描述（由申请人提供）：人类中的癌症易感性和酵母中严重的DNA损伤表型是由MRE11-RAD50-NBS1（MRN）复合物中的缺陷引起的。在同源重组修复过程中，MRN在修复DNA双链断裂（DSB）方面起着中心作用，以及在减数分裂，抗体过度超成熟，端粒维持和通过ATM激酶中的DNA损伤信号传导中的作用。然而，对这些不同MRN功能的详细机械见解仍然有限。与Rad50 ATPase的MRE11核酸酶复合物从古细菌到人类保守，并受到pombe和人类的NBS1的调节。我们提出了三个特定的目标，以提高对与DNA损伤修复和信号传导功能相关的MRN结构生物化学，构象和相互作用的了解。
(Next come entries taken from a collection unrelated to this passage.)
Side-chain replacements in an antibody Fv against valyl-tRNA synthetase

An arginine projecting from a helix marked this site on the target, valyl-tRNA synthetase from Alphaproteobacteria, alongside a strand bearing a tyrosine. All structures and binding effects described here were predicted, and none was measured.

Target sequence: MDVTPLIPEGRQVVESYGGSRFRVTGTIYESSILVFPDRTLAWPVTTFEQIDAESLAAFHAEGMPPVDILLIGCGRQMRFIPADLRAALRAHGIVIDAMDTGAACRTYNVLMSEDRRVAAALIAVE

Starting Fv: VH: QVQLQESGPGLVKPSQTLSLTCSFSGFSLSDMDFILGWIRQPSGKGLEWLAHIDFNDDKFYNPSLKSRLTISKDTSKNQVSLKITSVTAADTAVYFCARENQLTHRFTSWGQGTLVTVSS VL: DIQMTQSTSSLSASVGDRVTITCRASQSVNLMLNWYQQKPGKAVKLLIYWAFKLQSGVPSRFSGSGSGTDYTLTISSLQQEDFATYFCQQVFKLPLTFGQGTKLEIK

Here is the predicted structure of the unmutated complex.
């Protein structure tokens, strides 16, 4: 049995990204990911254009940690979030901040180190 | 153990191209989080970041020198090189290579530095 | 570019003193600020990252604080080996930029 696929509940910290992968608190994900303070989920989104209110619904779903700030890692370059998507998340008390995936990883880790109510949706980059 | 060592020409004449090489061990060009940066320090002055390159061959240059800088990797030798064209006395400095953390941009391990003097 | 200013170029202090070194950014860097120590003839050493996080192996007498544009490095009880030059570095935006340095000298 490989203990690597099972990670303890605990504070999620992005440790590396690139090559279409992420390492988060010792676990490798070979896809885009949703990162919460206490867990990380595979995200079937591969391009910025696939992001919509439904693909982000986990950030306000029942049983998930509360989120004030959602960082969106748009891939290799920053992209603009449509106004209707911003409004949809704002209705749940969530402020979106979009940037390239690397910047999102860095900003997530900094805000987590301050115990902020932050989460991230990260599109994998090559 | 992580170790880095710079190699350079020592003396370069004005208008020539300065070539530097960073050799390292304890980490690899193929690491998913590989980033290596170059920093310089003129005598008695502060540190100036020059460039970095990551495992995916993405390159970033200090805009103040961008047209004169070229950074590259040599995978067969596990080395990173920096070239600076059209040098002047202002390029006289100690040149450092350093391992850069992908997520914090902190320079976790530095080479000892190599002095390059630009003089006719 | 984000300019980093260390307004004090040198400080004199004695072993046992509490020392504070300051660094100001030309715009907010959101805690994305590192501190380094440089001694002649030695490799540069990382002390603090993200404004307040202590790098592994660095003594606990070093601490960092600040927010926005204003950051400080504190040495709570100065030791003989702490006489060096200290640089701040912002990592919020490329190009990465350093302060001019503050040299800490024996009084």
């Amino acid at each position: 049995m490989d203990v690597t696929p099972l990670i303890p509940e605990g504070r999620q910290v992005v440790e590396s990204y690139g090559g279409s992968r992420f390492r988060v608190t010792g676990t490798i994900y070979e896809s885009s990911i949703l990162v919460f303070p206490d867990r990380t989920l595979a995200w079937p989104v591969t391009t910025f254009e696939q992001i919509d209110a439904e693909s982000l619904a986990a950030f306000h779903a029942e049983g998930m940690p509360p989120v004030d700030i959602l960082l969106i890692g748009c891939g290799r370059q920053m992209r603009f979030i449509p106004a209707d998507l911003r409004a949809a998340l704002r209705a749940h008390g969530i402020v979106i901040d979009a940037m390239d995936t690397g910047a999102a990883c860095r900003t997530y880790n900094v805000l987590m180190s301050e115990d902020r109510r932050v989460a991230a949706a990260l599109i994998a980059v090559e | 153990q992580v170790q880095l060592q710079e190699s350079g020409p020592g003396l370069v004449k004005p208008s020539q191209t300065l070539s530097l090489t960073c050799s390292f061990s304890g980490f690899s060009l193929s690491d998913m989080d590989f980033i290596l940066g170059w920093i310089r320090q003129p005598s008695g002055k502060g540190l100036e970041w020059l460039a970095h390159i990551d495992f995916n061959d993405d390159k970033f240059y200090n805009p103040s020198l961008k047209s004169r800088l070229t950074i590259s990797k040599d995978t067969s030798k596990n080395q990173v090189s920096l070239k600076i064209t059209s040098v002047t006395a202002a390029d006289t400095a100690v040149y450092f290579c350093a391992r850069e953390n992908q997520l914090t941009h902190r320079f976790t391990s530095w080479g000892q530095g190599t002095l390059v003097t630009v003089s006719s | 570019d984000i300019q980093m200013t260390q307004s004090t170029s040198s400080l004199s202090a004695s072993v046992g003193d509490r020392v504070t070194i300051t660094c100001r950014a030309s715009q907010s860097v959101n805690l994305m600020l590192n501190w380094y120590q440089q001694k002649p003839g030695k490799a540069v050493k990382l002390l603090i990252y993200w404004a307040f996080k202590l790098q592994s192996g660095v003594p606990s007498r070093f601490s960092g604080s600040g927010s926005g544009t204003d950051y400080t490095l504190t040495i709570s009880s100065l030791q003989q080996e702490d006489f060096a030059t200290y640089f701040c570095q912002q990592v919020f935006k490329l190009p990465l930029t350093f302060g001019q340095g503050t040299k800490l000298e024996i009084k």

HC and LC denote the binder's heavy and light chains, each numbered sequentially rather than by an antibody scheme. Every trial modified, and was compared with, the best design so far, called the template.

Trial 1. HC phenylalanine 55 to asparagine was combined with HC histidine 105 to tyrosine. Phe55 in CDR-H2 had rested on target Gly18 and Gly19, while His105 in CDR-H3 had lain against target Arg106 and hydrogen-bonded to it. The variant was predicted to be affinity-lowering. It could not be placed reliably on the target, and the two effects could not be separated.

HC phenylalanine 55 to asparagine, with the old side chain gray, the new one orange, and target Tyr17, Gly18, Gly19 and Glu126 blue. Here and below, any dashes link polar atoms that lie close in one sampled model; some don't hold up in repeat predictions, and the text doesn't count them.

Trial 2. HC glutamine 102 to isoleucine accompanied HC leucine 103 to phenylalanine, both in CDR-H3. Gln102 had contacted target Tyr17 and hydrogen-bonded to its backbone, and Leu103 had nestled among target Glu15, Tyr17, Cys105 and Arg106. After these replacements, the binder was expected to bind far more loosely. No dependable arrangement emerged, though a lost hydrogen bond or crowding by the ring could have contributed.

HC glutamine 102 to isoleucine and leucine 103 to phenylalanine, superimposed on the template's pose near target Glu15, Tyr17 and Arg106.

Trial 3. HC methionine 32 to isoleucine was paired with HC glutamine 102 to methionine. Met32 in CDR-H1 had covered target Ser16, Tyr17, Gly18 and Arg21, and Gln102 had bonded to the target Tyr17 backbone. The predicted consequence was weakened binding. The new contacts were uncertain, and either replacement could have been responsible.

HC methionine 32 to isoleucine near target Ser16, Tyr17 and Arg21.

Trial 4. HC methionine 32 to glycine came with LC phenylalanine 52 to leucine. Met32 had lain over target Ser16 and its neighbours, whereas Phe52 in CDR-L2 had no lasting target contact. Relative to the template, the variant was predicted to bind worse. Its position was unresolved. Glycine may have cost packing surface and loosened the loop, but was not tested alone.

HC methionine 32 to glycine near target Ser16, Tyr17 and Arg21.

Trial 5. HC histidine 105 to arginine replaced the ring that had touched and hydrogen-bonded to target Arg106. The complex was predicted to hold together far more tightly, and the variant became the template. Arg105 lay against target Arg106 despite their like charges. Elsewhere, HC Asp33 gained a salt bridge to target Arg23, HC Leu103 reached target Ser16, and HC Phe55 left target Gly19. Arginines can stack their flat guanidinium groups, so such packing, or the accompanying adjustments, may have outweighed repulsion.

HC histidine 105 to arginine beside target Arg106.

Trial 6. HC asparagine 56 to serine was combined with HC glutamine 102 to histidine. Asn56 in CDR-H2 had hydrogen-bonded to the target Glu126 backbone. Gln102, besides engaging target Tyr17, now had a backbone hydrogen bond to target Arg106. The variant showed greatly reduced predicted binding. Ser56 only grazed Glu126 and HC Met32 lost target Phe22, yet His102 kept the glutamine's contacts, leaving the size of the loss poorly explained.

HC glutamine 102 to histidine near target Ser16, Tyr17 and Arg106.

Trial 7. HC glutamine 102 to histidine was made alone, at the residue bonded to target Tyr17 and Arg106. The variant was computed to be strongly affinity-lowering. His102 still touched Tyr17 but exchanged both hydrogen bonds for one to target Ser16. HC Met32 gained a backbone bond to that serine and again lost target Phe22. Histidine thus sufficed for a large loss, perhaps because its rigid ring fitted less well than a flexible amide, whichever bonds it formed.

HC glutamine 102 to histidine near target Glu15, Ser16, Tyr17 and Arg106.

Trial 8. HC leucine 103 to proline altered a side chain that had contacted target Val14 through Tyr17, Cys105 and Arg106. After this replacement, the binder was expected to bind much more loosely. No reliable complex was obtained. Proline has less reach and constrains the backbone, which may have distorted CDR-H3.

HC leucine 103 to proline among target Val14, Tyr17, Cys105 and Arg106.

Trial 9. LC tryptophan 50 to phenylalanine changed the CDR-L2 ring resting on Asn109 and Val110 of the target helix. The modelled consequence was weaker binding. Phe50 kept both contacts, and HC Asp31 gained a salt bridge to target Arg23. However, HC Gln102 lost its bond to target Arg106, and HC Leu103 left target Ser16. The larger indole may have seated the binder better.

为了实现这些目标，我们将采用先进的生物物理技术，包括同步溶液X射线散射和原子分辨率晶体结构技术，并与酵母中的遗传和突变分析一起。拟议的综合生物物理和遗传研究将检验有关MRE11在DNA目标特异性和加工，Rad50在ATP诱导的构象控制和建筑相互作用中的作用以及NBS1在调节MRE11和RAD50活性中的作用的假设。预期的结果将表征功能上关键的MRE11，RAD50和NBS1蛋白质蛋白质以及蛋白-DNA接口，构象和相互作用体系结构。此外，在没有MRN复合物的任何一个成员的情况下观察到的DNA损伤敏感性表明，我们的结果将形成一个平台，以测试抑制剂的实用性，从而增加细胞对电离辐射的敏感性以及用于癌症放射治疗和化学疗法的其他DNA损害剂。总体而言，结果将通过定义控制遗传完整性，抗癌性，放射治疗耐药性和对癌症的易感性的相互作用和机制，将MRN与细胞结局和人类疾病联系起来。